Andy Dalton: Yeah … As I think about that question I don’t know if I can nail it down to a single metric, but I could definitely share with you a couple that I think are very important to take into account. They would be, and I’ve kind of mentioned them in passing probably in the last few minutes. One is increased employee satisfaction which leads to better productivity, which we all know. Meaning if you’re not sitting around waiting for 24 hours for your laptop refresh to happen you don’t get so disgruntled and you’re just a better employee and more productive.
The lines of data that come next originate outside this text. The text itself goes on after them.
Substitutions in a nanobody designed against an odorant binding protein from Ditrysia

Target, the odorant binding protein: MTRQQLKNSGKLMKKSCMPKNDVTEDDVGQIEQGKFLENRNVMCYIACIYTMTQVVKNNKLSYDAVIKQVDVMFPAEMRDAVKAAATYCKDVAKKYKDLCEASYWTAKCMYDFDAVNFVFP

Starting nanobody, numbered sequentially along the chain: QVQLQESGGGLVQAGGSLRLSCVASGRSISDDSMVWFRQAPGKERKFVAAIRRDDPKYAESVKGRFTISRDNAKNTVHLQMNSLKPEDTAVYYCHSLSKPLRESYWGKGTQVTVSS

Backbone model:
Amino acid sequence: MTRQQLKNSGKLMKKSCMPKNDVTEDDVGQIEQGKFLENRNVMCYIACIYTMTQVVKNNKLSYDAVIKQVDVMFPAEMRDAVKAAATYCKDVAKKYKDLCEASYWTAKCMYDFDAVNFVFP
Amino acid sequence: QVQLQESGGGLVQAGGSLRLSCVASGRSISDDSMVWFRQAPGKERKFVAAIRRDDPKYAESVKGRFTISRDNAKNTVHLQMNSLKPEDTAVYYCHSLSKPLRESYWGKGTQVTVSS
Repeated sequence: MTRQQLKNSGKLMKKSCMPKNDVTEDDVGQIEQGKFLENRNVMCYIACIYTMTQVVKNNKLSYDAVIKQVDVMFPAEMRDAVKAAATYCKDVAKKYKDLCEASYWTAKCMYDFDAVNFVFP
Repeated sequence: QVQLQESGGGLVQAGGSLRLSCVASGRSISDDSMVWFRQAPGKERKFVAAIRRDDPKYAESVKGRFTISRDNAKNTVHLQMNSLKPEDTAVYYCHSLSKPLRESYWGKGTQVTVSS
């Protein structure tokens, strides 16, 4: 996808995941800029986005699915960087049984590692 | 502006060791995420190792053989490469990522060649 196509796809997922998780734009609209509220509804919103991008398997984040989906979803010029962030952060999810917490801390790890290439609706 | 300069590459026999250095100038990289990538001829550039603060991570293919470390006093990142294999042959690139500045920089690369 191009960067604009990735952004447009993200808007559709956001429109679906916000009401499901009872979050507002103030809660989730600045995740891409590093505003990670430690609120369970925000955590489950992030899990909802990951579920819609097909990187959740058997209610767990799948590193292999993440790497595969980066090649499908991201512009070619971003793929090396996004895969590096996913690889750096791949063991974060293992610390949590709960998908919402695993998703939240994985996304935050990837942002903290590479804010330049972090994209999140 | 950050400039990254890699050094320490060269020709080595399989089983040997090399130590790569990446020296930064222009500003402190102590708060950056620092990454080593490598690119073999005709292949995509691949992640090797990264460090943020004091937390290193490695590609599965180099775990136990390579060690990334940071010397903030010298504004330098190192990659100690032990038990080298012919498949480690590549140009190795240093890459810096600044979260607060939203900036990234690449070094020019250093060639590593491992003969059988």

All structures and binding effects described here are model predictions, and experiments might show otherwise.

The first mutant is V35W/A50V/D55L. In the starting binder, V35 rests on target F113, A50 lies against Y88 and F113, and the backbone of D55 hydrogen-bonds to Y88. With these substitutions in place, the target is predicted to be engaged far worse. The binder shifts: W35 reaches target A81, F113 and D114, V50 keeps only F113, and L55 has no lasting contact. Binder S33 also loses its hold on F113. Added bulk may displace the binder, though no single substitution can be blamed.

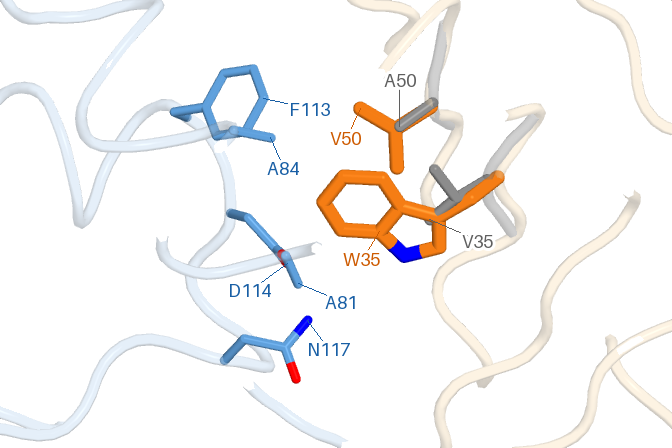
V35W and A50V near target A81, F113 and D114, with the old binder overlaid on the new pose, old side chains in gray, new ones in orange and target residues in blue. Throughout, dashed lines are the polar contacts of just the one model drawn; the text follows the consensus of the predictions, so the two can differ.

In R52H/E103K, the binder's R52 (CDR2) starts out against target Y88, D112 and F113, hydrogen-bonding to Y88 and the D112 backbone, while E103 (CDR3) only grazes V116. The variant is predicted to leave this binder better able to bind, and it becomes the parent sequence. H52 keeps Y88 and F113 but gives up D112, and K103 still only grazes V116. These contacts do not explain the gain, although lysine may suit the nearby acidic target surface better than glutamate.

Andy Dalton: Now second would be, which probably the most direct with a lot of this automation, is going to be the labor hours saved. You know you’re going to decrease maybe your headcount that you need to have in your IT service department. You’re especially going to be able to decrease maybe the number of IT staff that have to be at every single distributed location and you can have a little bit more of a centralized labor force there, whatever it might be.

Andy Dalton: The third metric you might want to consider, which is very important, is just the downtime of employees where they’re sitting around waiting for stuff to happen because maybe the IT department’s just not open, so.
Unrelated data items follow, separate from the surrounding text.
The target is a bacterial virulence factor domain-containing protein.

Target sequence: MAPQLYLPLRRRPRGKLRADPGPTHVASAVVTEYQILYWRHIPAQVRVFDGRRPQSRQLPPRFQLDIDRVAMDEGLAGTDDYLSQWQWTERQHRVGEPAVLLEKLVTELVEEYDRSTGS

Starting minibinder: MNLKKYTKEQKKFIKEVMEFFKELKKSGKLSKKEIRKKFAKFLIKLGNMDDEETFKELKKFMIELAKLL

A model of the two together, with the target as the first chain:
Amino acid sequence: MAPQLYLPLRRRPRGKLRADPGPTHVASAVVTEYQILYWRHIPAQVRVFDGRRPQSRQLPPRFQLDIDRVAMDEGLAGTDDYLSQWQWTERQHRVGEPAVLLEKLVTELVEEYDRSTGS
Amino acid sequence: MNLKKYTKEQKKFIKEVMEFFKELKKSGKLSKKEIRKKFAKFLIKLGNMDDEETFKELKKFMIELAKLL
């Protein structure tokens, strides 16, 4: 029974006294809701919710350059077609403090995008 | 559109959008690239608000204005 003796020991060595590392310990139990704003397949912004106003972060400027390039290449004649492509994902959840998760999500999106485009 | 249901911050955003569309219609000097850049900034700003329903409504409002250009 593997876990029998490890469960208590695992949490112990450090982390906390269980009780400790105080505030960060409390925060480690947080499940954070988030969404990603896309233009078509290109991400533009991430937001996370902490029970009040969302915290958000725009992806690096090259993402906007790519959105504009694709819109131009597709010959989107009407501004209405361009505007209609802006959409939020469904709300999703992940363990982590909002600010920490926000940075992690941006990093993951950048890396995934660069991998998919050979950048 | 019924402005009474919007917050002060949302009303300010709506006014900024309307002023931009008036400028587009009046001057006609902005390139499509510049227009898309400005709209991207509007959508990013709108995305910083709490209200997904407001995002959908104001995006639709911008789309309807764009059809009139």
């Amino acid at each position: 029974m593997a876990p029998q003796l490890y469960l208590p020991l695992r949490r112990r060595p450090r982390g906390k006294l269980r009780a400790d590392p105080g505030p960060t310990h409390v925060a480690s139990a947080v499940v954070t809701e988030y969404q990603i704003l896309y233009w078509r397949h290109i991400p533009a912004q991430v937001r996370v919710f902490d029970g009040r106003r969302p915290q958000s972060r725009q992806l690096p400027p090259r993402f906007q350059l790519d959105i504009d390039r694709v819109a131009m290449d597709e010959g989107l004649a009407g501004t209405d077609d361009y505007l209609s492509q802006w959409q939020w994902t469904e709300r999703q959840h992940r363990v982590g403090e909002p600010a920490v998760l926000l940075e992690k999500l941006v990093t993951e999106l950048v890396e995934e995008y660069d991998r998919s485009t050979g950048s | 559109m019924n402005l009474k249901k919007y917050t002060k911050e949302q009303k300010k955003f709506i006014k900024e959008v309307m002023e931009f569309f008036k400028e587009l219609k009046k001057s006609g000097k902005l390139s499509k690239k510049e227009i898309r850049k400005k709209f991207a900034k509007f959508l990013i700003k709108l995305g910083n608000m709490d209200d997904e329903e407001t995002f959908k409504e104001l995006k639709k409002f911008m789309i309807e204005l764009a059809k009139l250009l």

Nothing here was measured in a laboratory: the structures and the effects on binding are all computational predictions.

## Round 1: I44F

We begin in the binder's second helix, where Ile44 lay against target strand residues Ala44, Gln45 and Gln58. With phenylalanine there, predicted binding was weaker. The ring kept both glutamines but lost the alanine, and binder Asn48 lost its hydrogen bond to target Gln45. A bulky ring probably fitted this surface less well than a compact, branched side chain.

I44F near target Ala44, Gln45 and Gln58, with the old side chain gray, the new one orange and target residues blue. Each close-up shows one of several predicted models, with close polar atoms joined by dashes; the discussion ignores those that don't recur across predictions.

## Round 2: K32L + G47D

Guy Nadivi: Andy, for the IT executives out there listening in, what is the one big must have piece of advice you’d like them to take away from our discussion with regards to implementing automation, AI, predictive analytics, and Internet of Things?
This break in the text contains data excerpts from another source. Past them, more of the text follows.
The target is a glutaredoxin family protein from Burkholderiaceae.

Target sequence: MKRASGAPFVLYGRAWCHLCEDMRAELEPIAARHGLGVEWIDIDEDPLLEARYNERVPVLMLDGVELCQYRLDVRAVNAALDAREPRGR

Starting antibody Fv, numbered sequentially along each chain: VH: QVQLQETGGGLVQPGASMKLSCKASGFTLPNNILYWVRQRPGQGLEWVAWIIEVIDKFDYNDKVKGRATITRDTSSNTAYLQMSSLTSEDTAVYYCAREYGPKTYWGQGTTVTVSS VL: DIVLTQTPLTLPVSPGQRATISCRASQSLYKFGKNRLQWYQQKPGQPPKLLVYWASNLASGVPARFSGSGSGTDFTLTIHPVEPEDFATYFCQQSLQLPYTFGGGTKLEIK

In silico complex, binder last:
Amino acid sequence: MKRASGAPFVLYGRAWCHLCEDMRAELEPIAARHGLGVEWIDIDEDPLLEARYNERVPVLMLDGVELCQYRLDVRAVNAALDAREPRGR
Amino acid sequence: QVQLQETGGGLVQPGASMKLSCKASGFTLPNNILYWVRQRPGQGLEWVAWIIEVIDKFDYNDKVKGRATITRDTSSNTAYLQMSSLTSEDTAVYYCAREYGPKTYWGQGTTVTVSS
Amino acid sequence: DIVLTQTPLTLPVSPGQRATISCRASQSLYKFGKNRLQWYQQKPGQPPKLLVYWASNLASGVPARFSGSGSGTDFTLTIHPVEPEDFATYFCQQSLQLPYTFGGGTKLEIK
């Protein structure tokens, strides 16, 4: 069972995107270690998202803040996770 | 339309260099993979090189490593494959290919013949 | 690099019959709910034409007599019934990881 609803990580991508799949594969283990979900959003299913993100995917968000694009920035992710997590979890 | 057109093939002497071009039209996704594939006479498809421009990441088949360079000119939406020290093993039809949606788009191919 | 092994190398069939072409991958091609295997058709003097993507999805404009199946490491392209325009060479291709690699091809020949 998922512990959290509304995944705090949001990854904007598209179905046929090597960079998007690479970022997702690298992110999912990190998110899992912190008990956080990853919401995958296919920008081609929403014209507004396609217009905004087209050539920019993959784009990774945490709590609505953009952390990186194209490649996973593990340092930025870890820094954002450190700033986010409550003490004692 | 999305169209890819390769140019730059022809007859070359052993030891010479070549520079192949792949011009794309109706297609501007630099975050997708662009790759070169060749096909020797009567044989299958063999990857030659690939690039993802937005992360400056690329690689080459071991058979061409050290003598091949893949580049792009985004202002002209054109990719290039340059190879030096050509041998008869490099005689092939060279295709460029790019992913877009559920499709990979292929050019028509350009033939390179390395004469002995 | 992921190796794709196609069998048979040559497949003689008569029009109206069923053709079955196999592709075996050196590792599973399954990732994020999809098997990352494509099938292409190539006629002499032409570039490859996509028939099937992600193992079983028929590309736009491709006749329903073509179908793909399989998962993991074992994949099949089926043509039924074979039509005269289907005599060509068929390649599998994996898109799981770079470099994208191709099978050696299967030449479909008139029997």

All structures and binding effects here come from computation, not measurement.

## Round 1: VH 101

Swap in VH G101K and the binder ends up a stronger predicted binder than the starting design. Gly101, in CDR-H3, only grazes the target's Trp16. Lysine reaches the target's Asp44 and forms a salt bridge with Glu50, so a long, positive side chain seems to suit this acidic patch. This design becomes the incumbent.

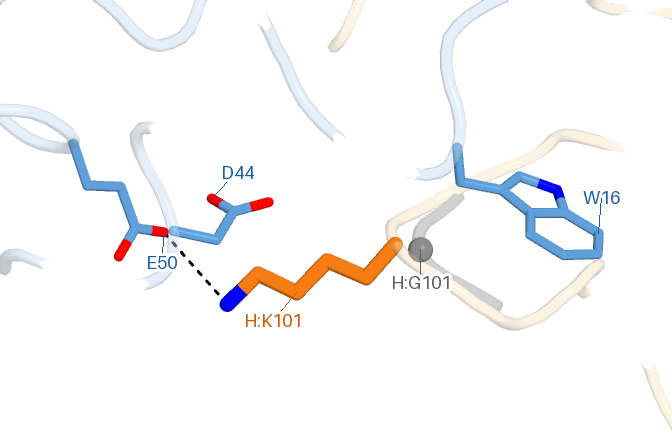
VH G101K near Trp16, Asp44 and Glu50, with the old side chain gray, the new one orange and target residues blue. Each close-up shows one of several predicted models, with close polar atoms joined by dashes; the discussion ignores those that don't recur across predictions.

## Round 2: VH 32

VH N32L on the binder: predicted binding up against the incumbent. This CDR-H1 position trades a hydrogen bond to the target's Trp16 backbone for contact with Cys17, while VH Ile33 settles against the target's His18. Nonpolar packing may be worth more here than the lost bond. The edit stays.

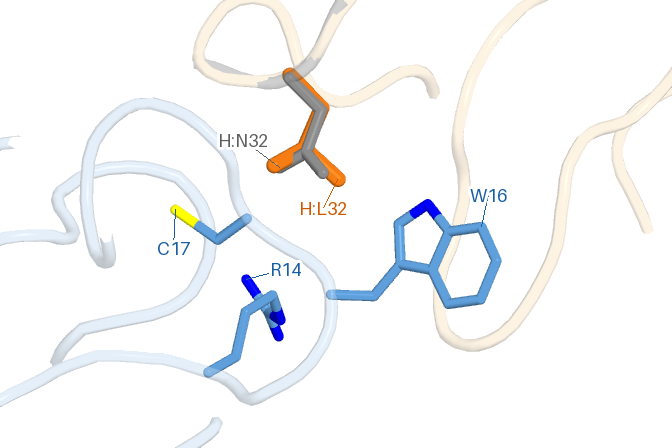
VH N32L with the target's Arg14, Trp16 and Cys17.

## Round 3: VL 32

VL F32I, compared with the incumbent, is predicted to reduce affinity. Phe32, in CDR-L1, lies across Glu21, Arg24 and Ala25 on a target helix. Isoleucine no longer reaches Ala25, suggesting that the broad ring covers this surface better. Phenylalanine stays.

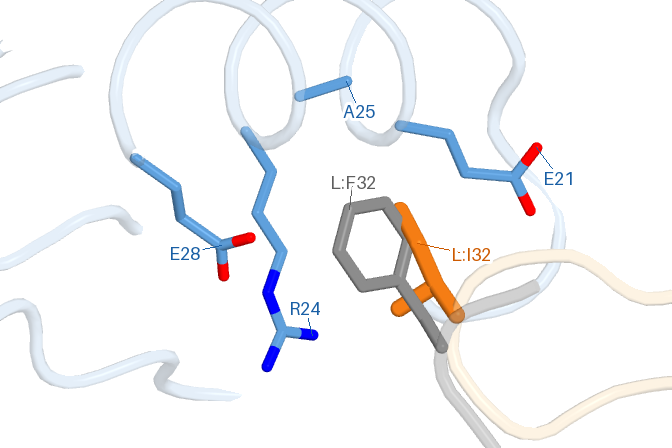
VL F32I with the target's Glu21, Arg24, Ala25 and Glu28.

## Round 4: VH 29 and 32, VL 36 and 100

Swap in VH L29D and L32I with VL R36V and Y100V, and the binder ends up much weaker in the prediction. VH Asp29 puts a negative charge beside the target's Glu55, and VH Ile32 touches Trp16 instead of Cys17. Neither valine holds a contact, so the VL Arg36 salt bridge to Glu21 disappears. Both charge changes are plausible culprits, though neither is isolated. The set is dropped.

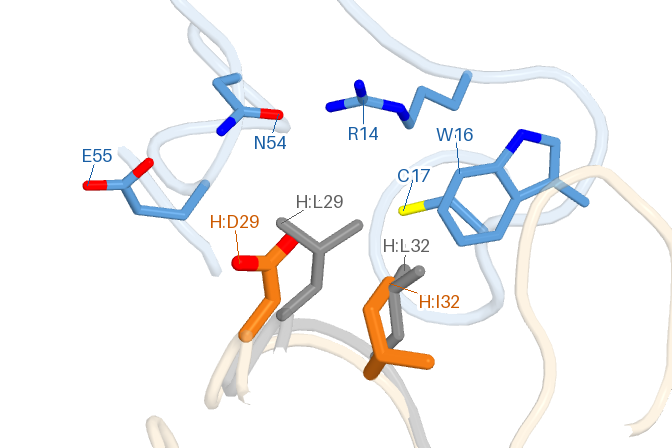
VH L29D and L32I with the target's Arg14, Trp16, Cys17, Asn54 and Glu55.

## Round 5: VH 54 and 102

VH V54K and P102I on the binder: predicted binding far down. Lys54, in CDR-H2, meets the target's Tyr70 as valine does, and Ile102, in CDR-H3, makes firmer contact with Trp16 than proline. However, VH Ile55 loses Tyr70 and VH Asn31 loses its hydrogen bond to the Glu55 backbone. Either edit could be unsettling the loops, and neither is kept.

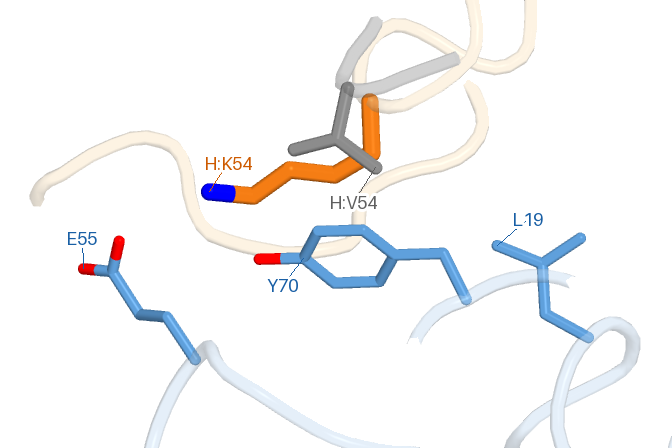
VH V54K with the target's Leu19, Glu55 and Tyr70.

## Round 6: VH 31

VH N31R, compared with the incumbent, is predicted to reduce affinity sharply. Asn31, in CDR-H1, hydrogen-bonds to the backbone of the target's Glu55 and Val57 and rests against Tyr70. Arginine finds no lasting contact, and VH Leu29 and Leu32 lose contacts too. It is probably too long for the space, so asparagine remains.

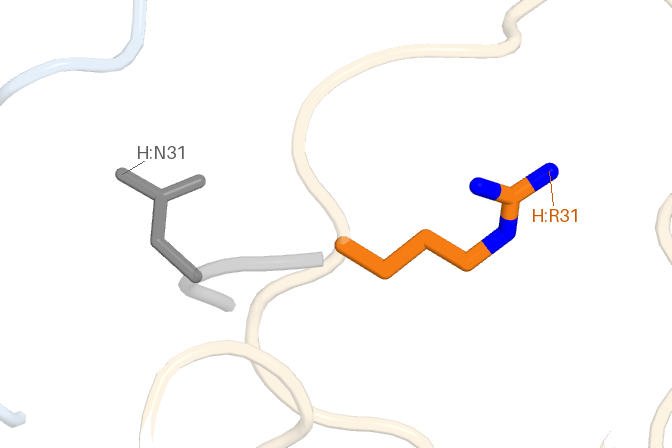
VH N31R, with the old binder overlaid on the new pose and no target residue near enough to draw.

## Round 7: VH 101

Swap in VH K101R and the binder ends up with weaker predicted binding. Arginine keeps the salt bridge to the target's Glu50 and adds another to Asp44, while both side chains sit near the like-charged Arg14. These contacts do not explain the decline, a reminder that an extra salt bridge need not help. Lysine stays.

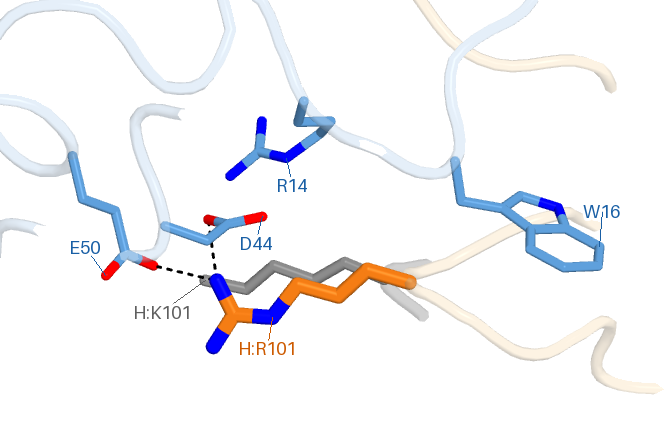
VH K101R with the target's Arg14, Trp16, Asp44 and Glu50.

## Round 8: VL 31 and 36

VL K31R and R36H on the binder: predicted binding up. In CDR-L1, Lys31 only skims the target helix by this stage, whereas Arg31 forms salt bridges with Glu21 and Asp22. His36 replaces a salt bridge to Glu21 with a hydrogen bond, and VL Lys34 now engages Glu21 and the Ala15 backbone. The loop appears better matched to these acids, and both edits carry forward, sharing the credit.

Andy Dalton: So I’d say this, what I kind of had to learn over the years and actually here at IVM, and the biggest thing is just be willing to redirect resources and fight the temptation to have a scarcity mindset. What I mean by that is this, the volume of needs and requests that are going to be placed on every IT department in every organization these days is increasing rapidly. We all know it’s increasing on a daily basis. And it’s going to continue to outpace everyone’s team’s bandwidth. So if you’re someone who’s waiting for the time when your team finally catches up, good luck. If you’re waiting for when your budget gets increased by your executives so that you can bring on more resources and handle the backlog, good luck. Or if you are hoping you can better manage your current team just to make them more productive, once again good luck.

Andy Dalton: Instead I think you’ve got to embrace a different mindset where you’re just kind of not waiting and using the best of what you have and you know all that kind of stuff. Instead just say okay I’ve got to redirect resources now before I have them, set up some of these automations, get them in place so that tomorrow, next year, whatever, we can actually be where we need to be because if you just wait it’s just not going to happen.

Guy Nadivi: Sounds like wise advice. All right, looks like that’s all the time we have for on this episode of Intelligent Automation Radio. Andy, it’s been great having you on the show and getting a hands-on perspective about why IT should be automating and the three automation technologies that will transform IT departments.

Andy Dalton: Well thanks for having me on the show, Guy.

Guy Nadivi: Andy Dalton, CIO of IVM. Thank you for listening everyone and remember don’t hesitate, automate.

Andy Dalton



Andy is the Chief Information Officer for IVM, Inc., where he helps to encourage innovation for the future of supply vending. He has more than 25 years of executive leadership experience across a variety of business areas including sales, marketing, operations, customer service, business development and information technology.